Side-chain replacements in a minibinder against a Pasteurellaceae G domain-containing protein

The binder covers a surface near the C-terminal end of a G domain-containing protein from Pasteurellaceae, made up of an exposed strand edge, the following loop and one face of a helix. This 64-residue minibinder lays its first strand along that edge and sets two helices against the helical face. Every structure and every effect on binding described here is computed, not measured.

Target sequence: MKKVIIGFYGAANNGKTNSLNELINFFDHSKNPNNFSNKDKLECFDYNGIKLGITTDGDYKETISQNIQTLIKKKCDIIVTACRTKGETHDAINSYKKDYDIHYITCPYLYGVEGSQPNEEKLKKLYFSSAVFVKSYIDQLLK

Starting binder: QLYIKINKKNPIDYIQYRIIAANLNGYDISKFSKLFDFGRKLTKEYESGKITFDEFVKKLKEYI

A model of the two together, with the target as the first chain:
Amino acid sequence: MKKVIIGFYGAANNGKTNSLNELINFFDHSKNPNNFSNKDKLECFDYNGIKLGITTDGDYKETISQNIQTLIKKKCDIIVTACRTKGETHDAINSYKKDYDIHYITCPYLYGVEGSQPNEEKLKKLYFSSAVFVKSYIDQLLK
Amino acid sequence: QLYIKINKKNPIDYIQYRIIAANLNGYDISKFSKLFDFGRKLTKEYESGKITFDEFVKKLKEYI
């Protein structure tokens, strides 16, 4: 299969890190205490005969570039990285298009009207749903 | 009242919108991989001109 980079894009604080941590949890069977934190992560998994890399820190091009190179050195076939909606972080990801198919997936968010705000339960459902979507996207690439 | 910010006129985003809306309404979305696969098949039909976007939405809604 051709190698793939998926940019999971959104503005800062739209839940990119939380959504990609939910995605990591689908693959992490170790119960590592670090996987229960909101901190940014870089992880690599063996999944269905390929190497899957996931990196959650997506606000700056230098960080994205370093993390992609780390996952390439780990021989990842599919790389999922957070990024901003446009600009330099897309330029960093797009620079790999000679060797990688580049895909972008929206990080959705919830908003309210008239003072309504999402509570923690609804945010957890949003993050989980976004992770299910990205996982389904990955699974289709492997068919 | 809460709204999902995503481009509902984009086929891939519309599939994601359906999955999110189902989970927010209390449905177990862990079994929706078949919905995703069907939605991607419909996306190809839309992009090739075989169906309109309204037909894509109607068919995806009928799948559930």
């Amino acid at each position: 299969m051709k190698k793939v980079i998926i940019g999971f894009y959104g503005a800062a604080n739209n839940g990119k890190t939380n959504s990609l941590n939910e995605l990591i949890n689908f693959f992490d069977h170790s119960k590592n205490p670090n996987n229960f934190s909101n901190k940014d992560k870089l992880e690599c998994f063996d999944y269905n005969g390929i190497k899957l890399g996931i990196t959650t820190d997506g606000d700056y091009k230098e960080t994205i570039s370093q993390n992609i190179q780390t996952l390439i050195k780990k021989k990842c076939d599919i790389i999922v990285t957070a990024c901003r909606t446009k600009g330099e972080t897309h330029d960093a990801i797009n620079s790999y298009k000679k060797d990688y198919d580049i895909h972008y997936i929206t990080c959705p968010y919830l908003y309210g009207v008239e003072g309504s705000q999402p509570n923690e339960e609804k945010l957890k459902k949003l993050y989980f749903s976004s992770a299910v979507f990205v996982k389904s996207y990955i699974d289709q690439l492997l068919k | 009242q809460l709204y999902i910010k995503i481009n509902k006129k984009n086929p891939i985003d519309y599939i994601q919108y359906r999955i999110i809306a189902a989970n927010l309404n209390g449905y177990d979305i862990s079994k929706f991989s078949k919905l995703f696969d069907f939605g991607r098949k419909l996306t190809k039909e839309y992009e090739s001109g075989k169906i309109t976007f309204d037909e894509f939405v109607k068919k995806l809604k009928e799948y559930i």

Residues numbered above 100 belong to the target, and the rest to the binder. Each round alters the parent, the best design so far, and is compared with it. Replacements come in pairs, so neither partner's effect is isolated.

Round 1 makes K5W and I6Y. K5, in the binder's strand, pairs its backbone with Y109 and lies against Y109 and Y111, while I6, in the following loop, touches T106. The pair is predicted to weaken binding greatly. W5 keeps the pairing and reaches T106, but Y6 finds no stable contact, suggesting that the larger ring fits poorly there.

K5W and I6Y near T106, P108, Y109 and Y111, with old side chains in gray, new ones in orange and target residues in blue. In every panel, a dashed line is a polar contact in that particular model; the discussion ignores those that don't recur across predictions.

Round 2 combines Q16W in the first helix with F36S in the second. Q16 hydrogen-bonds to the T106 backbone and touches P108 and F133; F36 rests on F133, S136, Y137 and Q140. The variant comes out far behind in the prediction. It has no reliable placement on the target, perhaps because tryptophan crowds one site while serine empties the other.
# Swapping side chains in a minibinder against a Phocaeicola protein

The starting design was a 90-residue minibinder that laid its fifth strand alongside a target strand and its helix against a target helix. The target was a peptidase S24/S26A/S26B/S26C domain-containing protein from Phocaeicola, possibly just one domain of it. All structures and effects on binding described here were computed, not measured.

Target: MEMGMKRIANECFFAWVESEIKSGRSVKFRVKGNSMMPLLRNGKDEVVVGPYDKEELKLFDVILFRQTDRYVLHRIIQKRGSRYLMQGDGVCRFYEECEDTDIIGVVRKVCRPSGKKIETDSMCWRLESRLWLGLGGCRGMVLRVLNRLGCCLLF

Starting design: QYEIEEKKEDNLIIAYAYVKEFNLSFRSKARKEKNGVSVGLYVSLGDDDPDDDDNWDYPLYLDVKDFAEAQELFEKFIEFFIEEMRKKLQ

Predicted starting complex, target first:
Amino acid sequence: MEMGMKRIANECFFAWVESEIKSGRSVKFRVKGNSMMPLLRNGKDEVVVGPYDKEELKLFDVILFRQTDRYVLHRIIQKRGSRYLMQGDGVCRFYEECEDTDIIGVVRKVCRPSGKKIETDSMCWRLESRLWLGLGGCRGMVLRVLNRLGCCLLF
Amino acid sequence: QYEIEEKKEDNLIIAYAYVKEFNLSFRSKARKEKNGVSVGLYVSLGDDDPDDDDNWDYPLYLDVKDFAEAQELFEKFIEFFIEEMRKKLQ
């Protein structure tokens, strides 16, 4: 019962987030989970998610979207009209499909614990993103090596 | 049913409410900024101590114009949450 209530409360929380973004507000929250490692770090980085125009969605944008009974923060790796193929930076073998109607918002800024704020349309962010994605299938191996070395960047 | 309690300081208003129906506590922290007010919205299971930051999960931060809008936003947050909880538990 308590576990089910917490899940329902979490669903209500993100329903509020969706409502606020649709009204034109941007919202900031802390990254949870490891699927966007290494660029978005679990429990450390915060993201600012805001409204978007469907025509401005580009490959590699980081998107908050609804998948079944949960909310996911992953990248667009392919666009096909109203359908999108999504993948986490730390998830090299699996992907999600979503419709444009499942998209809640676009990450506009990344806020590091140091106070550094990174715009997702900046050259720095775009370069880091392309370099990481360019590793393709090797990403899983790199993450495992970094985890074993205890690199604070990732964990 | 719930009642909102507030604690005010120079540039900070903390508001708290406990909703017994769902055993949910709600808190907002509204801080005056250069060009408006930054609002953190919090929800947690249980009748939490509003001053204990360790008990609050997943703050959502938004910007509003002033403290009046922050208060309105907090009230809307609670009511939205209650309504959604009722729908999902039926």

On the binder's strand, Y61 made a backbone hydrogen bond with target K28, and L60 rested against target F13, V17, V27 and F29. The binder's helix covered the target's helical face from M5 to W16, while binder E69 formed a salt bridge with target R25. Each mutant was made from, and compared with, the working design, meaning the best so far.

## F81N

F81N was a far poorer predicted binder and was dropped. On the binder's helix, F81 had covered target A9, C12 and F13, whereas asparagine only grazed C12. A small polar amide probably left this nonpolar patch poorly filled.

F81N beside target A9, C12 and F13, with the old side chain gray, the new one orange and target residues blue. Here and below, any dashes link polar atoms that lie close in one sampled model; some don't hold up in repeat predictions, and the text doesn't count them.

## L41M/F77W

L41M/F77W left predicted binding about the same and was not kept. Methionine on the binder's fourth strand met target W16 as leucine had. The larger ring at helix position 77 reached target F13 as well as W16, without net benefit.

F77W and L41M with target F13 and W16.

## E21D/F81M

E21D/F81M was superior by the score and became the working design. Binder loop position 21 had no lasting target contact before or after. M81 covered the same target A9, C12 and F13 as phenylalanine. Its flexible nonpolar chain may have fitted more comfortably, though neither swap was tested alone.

^^^^^^^^^^^^^^^^

What you retype should run from the first line of the entries above through the line containing "The binder covers", exactly and in full.

> OUTPUT FOR THIS EXERCISE
Side-chain replacements in a minibinder against a Pasteurellaceae G domain-containing protein

The binder covers a surface near the C-terminal end of a G domain-containing protein from Pasteurellaceae, made up of an exposed strand edge, the following loop and one face of a helix. This 64-residue minibinder lays its first strand along that edge and sets two helices against the helical face. Every structure and every effect on binding described here is computed, not measured.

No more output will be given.